> **What you have to do**:
Reproduce word for word the lines between those holding "Scientist: Now S31G" and "Scientist: F29L in CDR1 and S104T in CDR3?", inclusive, and nothing else from the data below.

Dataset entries
....

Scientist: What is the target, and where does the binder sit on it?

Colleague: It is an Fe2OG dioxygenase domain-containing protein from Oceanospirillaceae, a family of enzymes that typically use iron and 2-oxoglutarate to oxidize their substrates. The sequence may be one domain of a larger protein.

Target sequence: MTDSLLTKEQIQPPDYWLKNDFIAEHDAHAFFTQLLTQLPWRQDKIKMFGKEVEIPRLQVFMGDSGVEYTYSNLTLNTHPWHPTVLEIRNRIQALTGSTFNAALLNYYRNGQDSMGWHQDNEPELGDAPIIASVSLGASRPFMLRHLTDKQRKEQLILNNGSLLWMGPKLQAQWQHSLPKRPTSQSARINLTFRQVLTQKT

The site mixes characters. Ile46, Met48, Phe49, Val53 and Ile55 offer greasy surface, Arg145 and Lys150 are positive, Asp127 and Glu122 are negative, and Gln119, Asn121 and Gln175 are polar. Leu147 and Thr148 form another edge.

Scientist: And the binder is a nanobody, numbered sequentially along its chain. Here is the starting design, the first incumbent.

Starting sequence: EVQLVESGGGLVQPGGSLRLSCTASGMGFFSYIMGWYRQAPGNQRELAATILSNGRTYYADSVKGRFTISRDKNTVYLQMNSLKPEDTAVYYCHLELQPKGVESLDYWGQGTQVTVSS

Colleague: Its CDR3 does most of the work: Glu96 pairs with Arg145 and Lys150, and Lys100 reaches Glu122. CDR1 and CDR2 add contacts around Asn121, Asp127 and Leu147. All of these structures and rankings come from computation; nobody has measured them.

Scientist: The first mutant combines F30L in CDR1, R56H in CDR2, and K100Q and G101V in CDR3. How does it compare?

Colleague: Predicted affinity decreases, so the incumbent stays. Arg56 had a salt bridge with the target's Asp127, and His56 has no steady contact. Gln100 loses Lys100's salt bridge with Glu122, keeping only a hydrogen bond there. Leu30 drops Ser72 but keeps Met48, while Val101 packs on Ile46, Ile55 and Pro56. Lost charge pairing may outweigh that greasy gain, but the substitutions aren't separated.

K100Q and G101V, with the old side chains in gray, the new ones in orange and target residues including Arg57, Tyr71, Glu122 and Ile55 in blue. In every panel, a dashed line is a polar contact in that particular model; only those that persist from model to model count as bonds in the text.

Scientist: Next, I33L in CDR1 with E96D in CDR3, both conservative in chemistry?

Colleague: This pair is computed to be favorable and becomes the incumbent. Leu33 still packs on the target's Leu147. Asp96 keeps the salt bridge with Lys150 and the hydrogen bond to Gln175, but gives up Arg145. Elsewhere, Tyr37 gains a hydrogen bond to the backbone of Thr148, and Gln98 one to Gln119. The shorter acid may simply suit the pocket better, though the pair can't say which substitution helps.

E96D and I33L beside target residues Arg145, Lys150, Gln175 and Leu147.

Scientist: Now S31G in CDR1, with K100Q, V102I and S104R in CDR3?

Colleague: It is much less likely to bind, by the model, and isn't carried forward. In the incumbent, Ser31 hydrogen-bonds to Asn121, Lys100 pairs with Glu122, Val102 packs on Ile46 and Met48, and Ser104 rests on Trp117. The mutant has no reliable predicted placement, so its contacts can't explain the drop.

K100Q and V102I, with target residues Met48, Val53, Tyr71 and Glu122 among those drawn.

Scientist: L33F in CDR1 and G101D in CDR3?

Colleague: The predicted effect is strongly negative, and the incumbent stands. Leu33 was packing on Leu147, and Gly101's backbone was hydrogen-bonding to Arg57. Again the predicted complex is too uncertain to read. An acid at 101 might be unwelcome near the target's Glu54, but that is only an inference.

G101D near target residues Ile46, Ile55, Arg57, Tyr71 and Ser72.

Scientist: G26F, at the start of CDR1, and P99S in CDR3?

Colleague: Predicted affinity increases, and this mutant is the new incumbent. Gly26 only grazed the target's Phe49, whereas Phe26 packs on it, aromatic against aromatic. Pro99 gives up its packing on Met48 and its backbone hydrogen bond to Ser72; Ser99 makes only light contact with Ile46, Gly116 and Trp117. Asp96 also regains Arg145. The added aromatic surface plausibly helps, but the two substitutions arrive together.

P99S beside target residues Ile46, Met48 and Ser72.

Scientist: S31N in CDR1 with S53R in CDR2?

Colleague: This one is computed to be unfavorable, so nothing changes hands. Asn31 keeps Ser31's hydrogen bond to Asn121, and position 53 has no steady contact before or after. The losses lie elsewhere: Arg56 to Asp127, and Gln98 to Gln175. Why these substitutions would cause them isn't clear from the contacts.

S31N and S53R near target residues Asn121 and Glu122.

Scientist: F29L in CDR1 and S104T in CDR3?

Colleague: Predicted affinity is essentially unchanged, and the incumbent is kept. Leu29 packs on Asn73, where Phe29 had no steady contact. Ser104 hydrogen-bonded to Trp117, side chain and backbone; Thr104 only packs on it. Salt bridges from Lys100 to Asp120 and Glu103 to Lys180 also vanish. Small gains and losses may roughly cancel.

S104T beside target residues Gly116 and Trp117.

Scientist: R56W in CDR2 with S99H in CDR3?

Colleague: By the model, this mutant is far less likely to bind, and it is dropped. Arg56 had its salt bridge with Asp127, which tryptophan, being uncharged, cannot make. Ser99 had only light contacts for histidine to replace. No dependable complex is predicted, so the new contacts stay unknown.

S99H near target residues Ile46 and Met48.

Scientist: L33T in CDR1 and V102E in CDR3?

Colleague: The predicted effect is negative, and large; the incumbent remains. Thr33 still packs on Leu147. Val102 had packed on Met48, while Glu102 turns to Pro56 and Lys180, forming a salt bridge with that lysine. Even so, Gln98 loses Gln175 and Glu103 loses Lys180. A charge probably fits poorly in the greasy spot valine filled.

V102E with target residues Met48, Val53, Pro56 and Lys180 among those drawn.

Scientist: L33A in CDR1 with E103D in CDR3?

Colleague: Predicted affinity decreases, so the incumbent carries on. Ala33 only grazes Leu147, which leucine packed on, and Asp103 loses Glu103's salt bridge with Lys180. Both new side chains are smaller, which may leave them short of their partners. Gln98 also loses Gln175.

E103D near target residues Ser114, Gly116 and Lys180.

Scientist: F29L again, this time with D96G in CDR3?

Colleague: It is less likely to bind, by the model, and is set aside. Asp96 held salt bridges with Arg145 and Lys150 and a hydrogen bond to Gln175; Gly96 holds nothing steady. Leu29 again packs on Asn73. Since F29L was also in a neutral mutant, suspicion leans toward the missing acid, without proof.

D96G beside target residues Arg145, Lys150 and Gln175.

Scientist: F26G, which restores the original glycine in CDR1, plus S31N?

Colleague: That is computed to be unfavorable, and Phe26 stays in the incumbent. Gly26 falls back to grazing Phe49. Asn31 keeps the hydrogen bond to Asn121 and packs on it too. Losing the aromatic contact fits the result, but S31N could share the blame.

....

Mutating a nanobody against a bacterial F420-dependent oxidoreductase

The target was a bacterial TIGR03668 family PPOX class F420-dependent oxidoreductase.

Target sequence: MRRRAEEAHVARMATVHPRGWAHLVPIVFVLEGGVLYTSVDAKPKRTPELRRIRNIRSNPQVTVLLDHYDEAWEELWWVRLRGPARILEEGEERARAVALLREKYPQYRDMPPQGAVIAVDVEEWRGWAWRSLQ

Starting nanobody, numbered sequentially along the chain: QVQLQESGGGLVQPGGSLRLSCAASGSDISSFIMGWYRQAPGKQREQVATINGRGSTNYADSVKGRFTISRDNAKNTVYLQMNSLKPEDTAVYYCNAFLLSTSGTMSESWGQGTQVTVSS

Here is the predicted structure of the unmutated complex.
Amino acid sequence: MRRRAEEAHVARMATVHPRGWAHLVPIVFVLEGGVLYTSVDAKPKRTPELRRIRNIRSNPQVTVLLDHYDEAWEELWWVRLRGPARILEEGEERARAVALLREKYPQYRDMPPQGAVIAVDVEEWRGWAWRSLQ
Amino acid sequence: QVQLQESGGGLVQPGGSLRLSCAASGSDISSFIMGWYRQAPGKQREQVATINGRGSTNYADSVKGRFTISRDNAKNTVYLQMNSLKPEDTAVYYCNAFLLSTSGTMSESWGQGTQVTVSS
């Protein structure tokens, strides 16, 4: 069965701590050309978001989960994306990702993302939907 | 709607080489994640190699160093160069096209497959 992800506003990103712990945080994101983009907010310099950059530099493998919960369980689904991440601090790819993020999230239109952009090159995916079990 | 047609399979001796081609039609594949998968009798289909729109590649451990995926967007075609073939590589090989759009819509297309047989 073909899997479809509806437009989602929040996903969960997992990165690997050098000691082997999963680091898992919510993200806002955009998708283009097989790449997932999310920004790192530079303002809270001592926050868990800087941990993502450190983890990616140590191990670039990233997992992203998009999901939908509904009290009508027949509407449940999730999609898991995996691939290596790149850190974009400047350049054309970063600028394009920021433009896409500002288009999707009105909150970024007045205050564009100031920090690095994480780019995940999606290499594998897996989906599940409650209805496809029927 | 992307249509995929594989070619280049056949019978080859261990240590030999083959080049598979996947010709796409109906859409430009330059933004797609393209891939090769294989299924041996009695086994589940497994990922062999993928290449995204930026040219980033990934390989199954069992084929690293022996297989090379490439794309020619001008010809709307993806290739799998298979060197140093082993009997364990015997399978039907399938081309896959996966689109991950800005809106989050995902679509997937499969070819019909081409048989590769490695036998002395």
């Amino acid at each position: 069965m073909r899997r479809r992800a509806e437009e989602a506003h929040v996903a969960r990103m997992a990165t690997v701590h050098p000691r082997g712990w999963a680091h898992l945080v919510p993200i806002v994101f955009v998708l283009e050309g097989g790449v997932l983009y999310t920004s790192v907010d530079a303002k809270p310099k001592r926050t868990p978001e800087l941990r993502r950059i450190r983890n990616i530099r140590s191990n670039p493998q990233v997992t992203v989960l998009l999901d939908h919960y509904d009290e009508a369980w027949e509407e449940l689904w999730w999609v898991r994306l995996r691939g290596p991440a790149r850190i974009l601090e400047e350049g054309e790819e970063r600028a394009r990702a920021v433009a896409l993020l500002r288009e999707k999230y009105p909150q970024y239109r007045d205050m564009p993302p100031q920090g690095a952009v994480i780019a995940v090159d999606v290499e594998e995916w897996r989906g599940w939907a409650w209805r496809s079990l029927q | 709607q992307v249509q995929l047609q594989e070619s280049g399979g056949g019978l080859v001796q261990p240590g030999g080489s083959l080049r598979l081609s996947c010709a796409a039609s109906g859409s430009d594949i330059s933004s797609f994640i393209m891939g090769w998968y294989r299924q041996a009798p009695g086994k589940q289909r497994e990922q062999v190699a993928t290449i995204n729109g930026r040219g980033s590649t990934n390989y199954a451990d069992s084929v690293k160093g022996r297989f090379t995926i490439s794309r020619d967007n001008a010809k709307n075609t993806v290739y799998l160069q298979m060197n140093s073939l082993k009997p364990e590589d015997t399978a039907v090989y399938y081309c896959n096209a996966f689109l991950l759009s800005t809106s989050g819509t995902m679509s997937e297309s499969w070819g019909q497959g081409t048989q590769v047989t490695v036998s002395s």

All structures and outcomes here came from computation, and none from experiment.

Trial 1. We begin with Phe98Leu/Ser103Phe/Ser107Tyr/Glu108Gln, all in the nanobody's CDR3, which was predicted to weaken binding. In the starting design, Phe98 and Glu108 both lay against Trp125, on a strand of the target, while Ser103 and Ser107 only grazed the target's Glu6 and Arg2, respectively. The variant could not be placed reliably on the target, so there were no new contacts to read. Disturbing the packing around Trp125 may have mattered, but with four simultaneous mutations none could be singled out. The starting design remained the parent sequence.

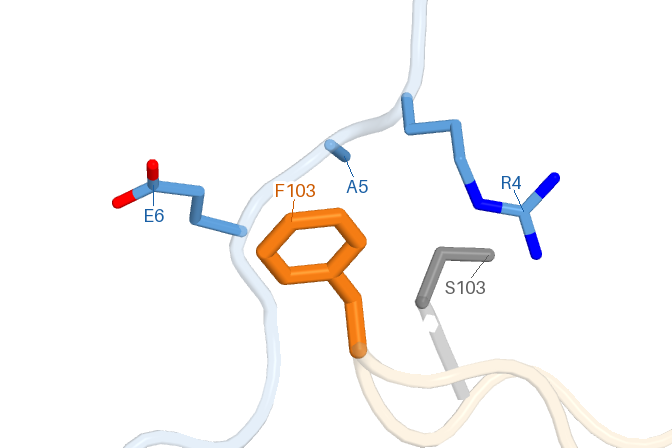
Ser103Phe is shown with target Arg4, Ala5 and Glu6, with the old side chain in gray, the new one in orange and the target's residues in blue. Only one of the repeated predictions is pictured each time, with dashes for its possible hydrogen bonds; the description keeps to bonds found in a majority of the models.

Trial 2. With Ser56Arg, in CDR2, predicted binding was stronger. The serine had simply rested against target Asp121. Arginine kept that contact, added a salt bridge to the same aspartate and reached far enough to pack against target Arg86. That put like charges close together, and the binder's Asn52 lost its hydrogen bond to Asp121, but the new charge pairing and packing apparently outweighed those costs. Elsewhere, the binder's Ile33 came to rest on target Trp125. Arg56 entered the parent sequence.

....

> **Output of the task**:
Scientist: Now S31G in CDR1, with K100Q, V102I and S104R in CDR3?

Colleague: It is much less likely to bind, by the model, and isn't carried forward. In the incumbent, Ser31 hydrogen-bonds to Asn121, Lys100 pairs with Glu122, Val102 packs on Ile46 and Met48, and Ser104 rests on Trp117. The mutant has no reliable predicted placement, so its contacts can't explain the drop.

K100Q and V102I, with target residues Met48, Val53, Tyr71 and Glu122 among those drawn.

Scientist: L33F in CDR1 and G101D in CDR3?

Colleague: The predicted effect is strongly negative, and the incumbent stands. Leu33 was packing on Leu147, and Gly101's backbone was hydrogen-bonding to Arg57. Again the predicted complex is too uncertain to read. An acid at 101 might be unwelcome near the target's Glu54, but that is only an inference.

G101D near target residues Ile46, Ile55, Arg57, Tyr71 and Ser72.

Scientist: G26F, at the start of CDR1, and P99S in CDR3?

Colleague: Predicted affinity increases, and this mutant is the new incumbent. Gly26 only grazed the target's Phe49, whereas Phe26 packs on it, aromatic against aromatic. Pro99 gives up its packing on Met48 and its backbone hydrogen bond to Ser72; Ser99 makes only light contact with Ile46, Gly116 and Trp117. Asp96 also regains Arg145. The added aromatic surface plausibly helps, but the two substitutions arrive together.

P99S beside target residues Ile46, Met48 and Ser72.

Scientist: S31N in CDR1 with S53R in CDR2?

Colleague: This one is computed to be unfavorable, so nothing changes hands. Asn31 keeps Ser31's hydrogen bond to Asn121, and position 53 has no steady contact before or after. The losses lie elsewhere: Arg56 to Asp127, and Gln98 to Gln175. Why these substitutions would cause them isn't clear from the contacts.

S31N and S53R near target residues Asn121 and Glu122.

Scientist: F29L in CDR1 and S104T in CDR3?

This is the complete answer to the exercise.